BEGIN Supplied records

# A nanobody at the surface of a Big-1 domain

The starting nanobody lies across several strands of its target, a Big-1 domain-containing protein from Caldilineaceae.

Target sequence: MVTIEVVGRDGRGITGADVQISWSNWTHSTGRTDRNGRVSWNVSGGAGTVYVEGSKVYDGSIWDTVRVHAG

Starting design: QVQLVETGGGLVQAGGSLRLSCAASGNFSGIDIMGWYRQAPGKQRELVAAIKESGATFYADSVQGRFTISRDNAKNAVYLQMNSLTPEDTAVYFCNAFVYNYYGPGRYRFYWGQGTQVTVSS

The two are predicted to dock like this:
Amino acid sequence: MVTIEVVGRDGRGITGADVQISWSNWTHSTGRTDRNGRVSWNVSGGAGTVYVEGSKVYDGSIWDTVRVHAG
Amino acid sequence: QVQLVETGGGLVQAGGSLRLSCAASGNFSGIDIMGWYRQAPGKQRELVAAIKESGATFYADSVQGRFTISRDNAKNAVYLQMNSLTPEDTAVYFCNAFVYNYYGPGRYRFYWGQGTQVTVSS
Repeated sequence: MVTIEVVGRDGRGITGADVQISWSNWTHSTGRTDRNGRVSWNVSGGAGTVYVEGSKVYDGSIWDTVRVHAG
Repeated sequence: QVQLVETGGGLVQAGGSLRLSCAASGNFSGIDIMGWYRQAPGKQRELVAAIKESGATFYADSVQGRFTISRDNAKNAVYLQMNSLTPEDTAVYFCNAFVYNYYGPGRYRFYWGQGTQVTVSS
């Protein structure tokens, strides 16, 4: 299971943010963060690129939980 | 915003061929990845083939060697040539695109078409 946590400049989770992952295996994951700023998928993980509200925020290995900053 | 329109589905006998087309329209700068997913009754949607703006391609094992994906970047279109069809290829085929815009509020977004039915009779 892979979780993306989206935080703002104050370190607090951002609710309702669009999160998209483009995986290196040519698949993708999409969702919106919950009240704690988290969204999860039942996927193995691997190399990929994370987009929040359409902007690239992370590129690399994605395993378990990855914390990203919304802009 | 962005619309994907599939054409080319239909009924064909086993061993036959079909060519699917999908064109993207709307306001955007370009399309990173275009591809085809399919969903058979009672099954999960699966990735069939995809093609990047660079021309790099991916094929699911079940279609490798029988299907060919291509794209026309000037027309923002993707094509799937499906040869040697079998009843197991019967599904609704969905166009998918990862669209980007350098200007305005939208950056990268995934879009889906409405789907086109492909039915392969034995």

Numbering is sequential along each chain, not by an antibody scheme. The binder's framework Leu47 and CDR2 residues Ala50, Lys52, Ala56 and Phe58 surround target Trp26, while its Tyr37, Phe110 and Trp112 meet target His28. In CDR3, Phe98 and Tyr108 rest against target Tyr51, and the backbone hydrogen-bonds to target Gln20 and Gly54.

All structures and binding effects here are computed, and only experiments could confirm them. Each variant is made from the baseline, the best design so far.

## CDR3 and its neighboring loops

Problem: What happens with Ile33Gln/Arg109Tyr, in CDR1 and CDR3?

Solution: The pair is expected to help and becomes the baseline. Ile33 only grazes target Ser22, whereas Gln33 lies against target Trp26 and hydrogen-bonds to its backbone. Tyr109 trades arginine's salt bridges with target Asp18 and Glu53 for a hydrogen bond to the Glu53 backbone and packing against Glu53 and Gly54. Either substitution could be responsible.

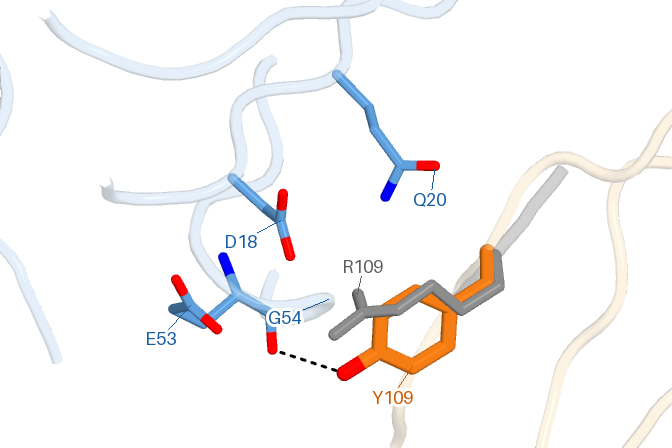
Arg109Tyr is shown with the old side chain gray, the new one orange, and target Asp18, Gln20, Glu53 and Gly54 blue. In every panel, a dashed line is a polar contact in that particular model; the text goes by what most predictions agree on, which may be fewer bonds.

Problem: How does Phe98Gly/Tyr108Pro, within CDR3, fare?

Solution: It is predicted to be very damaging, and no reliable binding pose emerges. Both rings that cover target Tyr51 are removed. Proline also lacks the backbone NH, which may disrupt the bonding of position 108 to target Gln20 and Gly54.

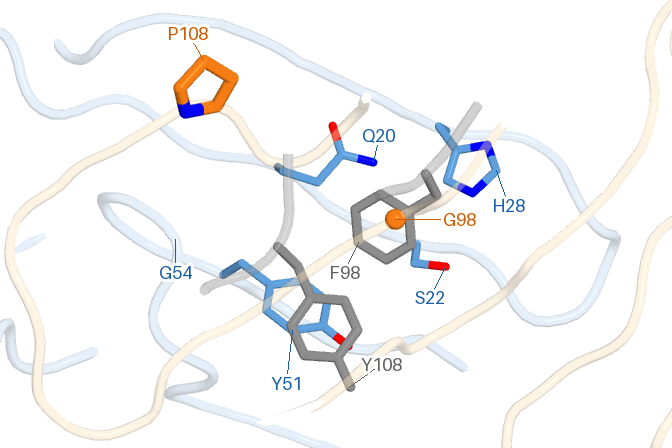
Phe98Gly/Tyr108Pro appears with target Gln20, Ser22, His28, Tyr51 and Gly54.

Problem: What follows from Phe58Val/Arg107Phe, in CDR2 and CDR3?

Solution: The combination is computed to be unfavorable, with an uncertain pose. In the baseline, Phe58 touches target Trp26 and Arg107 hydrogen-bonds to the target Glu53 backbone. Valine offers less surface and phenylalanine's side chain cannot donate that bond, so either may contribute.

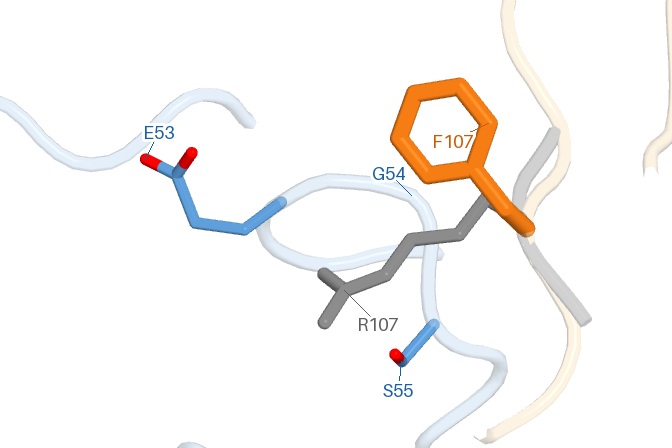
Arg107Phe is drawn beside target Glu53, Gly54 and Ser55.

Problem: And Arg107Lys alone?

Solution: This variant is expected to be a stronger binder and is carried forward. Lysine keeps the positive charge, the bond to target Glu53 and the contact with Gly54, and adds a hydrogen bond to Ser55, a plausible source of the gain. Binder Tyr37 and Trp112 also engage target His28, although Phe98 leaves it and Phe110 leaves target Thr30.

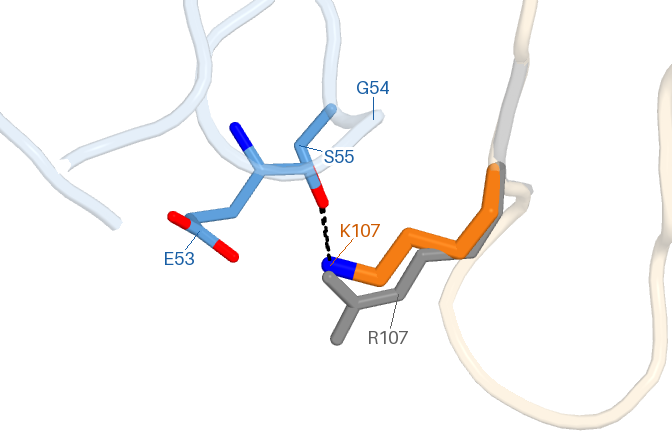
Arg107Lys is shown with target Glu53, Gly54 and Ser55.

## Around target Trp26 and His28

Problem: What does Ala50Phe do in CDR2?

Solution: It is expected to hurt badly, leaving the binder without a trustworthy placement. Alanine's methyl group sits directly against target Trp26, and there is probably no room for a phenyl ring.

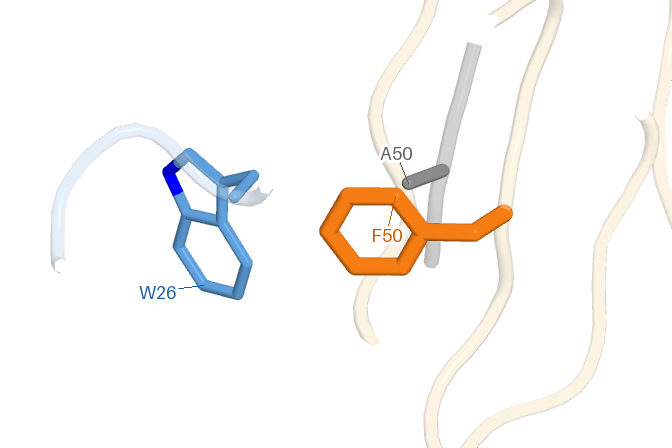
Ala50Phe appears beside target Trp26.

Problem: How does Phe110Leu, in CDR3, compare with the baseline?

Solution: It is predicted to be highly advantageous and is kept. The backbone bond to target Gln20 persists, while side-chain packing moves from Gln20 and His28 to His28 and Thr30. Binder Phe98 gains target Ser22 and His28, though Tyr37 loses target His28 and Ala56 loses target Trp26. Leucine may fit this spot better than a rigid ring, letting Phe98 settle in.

END Supplied records

▶ _Task statement_
Write out exactly the lines from the one containing "Problem: What follows" to the last line of the records above, both included, and leave out any pictures.

▶ _Reply_
Problem: What follows from Phe58Val/Arg107Phe, in CDR2 and CDR3?

Solution: The combination is computed to be unfavorable, with an uncertain pose. In the baseline, Phe58 touches target Trp26 and Arg107 hydrogen-bonds to the target Glu53 backbone. Valine offers less surface and phenylalanine's side chain cannot donate that bond, so either may contribute.

Arg107Phe is drawn beside target Glu53, Gly54 and Ser55.

Problem: And Arg107Lys alone?

Solution: This variant is expected to be a stronger binder and is carried forward. Lysine keeps the positive charge, the bond to target Glu53 and the contact with Gly54, and adds a hydrogen bond to Ser55, a plausible source of the gain. Binder Tyr37 and Trp112 also engage target His28, although Phe98 leaves it and Phe110 leaves target Thr30.

Arg107Lys is shown with target Glu53, Gly54 and Ser55.

## Around target Trp26 and His28

Problem: What does Ala50Phe do in CDR2?

Solution: It is expected to hurt badly, leaving the binder without a trustworthy placement. Alanine's methyl group sits directly against target Trp26, and there is probably no room for a phenyl ring.

Ala50Phe appears beside target Trp26.

Problem: How does Phe110Leu, in CDR3, compare with the baseline?

Solution: It is predicted to be highly advantageous and is kept. The backbone bond to target Gln20 persists, while side-chain packing moves from Gln20 and His28 to His28 and Thr30. Binder Phe98 gains target Ser22 and His28, though Tyr37 loses target His28 and Ala56 loses target Trp26. Leucine may fit this spot better than a rigid ring, letting Phe98 settle in.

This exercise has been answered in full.